眼看着春节就要到了,武静给李木发了一条短信说希望谈谈。李木预感到了什么,只是没有想到这么突然和直接——离婚。
春节前夕,李木来到郝虎家吃饭。顾青几乎可以完整复制郝虎的鸡汤了。只喝了几口汤,李木就开始大口喝酒,边喝边哭:“我不怪她,她不是因为不爱我,而是因为看不到希望。你说谁不想和希望待在一起?你说对吗?虎子!”李木越喝越多,越哭越凶,郝虎和顾青根本拦不住。李木的眼泪滴在鸡汤里,油花一漂一漂的。
深夜了,李木一身酒气,却执意要走,郝虎没有办法,动了手,最后大喊道:“李木,你这么没有出息吗?现在会比我们上学时从新疆回学校的火车上更难吗?”
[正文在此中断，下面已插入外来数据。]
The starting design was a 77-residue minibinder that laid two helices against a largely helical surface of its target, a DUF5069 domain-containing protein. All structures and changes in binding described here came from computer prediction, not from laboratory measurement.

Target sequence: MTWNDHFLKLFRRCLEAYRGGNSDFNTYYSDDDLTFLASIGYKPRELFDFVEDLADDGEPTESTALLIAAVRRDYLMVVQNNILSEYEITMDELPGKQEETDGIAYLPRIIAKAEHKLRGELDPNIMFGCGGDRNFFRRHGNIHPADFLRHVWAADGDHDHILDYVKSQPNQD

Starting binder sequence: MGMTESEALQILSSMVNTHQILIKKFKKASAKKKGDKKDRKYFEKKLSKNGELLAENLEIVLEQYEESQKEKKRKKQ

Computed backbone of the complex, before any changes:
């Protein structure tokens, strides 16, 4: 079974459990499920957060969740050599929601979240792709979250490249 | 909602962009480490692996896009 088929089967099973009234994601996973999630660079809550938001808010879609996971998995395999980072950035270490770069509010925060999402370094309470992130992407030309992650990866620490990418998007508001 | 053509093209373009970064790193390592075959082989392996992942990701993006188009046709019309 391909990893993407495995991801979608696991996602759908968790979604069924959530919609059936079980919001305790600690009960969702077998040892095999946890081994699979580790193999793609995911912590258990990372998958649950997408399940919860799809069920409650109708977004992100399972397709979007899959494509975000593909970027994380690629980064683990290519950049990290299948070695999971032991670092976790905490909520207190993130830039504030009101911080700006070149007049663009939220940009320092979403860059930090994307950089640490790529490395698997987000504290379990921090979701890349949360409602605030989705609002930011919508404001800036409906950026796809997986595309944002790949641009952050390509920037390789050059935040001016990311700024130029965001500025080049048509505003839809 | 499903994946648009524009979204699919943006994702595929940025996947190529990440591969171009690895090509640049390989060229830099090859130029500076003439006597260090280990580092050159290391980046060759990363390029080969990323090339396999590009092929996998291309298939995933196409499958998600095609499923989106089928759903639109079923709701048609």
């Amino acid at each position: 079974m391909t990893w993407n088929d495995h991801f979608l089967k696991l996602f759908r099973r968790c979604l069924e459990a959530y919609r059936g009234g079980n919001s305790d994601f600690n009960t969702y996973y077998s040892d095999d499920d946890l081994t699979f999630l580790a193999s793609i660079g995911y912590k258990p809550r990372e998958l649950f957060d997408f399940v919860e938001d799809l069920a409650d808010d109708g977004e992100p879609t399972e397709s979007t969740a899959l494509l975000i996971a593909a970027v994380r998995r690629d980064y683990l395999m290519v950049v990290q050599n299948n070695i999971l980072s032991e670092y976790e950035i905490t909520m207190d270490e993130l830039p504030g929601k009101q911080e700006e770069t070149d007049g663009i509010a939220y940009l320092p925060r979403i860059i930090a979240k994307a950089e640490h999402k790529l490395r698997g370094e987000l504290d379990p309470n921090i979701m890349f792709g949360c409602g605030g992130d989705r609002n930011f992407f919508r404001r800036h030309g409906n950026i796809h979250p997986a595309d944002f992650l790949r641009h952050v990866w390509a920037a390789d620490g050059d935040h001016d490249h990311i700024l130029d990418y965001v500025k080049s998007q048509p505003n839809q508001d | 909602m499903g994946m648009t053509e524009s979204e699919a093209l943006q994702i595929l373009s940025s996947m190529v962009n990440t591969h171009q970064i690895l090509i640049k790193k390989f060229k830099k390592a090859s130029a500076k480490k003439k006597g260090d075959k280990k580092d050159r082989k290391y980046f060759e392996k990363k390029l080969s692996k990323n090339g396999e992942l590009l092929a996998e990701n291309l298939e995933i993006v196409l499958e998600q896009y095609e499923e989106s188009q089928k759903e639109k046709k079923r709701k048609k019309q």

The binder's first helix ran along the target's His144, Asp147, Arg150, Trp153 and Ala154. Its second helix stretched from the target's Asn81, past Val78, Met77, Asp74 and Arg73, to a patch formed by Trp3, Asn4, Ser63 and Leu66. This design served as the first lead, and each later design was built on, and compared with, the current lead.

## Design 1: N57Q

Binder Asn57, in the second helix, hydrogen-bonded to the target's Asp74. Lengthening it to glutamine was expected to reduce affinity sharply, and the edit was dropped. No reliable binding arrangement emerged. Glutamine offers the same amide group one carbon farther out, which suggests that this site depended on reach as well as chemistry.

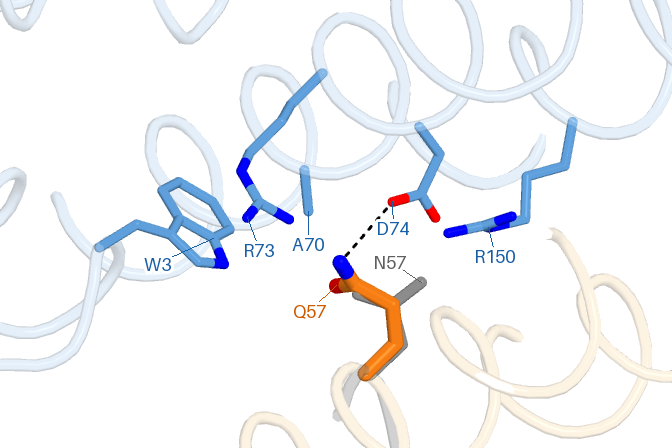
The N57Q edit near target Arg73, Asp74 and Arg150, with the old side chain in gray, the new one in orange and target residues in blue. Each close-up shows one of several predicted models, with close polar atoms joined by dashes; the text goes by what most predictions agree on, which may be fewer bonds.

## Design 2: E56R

是的,现在肯定没有那个时候难。从四川到新疆的72小时里,只能坐着睡觉。没有坐过三天三夜的人不会理解那种滋味,脚肿得粗粗的,人的脑子里则一直有着干脆从车上跳下去的念头。有一次,武静和同学去四川玩,回来的时候为了陪同学选择了坐火车,一上车,她就后悔了,但也只能硬着头皮坐下去。她的座位正好挨着李木,聊聊天就算认识了。熟悉了些之后,李木把自己的座位让给武静躺下睡,而自己则睡在座位底下。看着李木睡得香甜,武静仿佛被什么烫了一下。
夜更深了,郝虎家的几座塔楼像金刚战士般任凭狂风呼啸也巍然屹立,注视着世间的一切。